Checked the KB and there is no info about negative values.
No, I am not currently analyzing anything with this property but you never know. Goretex makes a gasket/seal material that exhibits this behavior, it's really cool to play with.
I was just making up some materials for our shared network material catalog and wanted to put in some 'unobtanium', 'creativium' and some 'imaginarium' materials since the discussion about 'fixing' mass properties to account for things that can't be easily modeled or meshed in FEA.
the kb articles i found don't specifically say no negative but i think it is relatively clear that they should be between 0 and 0.5
Jared,
Real world materials can and do vary from -1 to +0.5. There is no good reason why it should not work in FEA software.
I wonder if this limitation is rooted in the kernel of the FEA engine, not just a SW limitation.

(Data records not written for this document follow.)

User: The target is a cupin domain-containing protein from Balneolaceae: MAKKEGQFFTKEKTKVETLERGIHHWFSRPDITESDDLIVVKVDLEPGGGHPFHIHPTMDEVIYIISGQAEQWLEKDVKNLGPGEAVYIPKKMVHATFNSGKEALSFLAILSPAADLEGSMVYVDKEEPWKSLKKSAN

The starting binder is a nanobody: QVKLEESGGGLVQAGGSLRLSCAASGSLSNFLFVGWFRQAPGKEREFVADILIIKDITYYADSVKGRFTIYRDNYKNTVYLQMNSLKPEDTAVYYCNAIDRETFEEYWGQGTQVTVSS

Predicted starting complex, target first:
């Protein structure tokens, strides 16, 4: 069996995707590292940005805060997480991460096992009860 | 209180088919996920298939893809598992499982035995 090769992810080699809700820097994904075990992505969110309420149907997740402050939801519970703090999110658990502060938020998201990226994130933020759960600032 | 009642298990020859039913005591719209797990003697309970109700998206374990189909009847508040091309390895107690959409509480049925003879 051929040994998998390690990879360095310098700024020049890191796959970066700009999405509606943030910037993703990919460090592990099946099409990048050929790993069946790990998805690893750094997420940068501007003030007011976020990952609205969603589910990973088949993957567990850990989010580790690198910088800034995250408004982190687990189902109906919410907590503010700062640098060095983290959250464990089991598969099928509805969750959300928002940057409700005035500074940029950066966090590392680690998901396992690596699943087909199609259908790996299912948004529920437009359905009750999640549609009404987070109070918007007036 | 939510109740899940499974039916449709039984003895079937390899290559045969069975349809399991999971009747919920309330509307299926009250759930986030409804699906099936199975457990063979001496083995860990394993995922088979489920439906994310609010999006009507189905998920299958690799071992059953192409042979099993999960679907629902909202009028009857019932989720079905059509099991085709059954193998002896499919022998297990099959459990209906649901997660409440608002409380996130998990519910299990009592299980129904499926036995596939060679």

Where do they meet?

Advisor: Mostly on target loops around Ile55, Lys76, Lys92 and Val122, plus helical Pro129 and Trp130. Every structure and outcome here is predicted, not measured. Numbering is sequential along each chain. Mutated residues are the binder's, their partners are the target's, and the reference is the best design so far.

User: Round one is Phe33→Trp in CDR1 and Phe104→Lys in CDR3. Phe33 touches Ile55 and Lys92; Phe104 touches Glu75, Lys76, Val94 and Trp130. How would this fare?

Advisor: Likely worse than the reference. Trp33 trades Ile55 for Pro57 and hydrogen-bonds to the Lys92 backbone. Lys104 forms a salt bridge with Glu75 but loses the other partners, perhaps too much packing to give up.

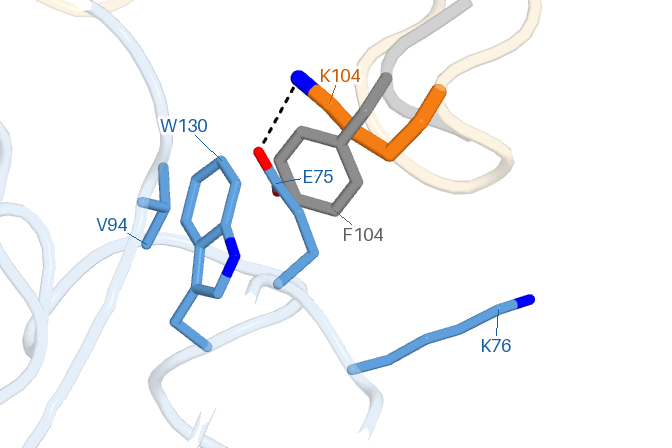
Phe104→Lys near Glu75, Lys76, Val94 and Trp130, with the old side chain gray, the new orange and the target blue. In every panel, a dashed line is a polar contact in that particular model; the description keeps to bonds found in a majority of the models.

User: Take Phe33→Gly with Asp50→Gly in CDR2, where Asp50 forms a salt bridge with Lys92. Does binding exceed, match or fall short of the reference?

Perhaps the elements definitions or solver are such that they are not able to have negative Poisson's ration.
Are there other FEA programs that allow negative Poisson's ratio? If so, what did they need to do to make it happen?
Roland,
It's in the material Spec of the modeler really, nothing to do with the FEA except that the 'nu' value is used. The FEA calculation software shouldn't care. I just asked this in here b/c Poisson't ratio really isn't used anywhere else (to my knowledge).

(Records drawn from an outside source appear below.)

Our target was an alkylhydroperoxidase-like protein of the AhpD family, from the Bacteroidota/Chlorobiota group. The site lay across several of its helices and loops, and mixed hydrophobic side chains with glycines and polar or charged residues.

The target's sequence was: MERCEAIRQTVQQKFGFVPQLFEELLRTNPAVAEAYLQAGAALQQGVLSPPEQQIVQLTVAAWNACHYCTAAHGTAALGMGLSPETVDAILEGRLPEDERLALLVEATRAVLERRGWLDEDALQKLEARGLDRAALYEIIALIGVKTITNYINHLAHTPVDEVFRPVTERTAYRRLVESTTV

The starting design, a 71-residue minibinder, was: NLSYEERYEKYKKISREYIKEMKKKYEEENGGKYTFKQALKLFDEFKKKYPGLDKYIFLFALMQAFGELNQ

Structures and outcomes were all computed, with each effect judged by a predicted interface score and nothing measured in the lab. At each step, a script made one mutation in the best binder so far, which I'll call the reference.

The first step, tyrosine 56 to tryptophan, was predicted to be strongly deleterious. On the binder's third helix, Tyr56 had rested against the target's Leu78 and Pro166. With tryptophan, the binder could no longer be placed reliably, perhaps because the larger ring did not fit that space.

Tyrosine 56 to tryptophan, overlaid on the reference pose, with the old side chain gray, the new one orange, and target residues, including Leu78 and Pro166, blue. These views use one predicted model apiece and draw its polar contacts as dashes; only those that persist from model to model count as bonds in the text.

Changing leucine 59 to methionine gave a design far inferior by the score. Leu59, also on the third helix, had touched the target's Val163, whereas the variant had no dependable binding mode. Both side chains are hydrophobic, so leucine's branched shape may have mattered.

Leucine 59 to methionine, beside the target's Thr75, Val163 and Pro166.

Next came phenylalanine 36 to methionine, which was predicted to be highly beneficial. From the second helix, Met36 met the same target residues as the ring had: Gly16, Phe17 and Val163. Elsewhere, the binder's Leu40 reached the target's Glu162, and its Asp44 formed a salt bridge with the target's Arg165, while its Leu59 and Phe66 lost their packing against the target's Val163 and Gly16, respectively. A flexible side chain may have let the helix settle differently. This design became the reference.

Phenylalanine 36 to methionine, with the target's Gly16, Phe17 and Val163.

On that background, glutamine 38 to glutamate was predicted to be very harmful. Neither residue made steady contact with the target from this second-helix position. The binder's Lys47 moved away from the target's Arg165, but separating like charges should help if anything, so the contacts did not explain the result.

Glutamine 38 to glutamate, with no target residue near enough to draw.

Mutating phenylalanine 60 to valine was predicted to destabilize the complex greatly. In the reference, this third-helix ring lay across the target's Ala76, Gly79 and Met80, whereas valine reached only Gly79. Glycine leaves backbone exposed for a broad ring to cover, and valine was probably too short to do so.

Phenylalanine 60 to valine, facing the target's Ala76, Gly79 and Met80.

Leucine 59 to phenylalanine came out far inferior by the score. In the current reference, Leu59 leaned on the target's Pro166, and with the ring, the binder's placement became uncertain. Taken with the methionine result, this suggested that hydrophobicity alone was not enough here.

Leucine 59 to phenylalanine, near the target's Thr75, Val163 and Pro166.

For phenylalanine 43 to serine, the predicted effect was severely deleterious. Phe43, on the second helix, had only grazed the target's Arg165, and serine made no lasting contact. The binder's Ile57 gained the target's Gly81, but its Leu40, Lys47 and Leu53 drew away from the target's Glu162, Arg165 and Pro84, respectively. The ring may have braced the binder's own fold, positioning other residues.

I suppose you're right. You seem to know more about the source code than I do.
"It's in the material Spec of the modeler really, nothing to do with the FEA except that the 'nu' value is used."
I suspect the is more along the lines of this. I've noticed that SW usually doesn't allow one to enter negative values. For example, if you want to change the direction of a force, enforced displacement, dimension, etc., you usually have to check a box that says "Reverse Direction"; trying to enter a negative values gives an error.
"The FEA calculation software shouldn't care."
It depends; certain Poisson's Ratio values can cause numerical issues. I previously gave an example of using a Poisson's Ratio of -0.999 to causes a Timoshenko beam element to behave like an Euler-Bernoulli beam element and that -1 would cause numerical issues (specifically, G = E/[2(1+nu)], so nu = -1 will cause division by zero). In linear elastic analysis, the Poisson's Ratio cannot be 0.5 (0.4999 is used instead), but in elastoplastic material models, a Poisson's Ratio of 0.5 for plastic strains to capture the incompressible nature of the material. However, in hyperelastic material models, the Poisson's Ratio is never set to 0.5, but rather 0.4995 so as to prevent dilitational locking, where the element becomes too stiff from a numerical standpoint.
All that being said, there is no theoretical reason preventing a negative Poisson's Ratio from being used. Here's two examples; one with beam elements and one with 3D elements, where one has a Poisson's Ratio of 0.3 and the other has -0.999):
-Beam Element with nu = 0.3 vs.nu = -0.999 vs. Euler Beam Calculation
-Cube with Enforced Displacement with nu =0.3 vs. -0.999
Materials exhibiting negative Poisson’s ratio (NPR) get fatter when they are stretched or become smaller when compressed, in contrast to conventional materials (like rubber, glass, metals, etc.). I'm pretty sure that SolidWorks Simulation CANNOT handle auxetics due to this behavior.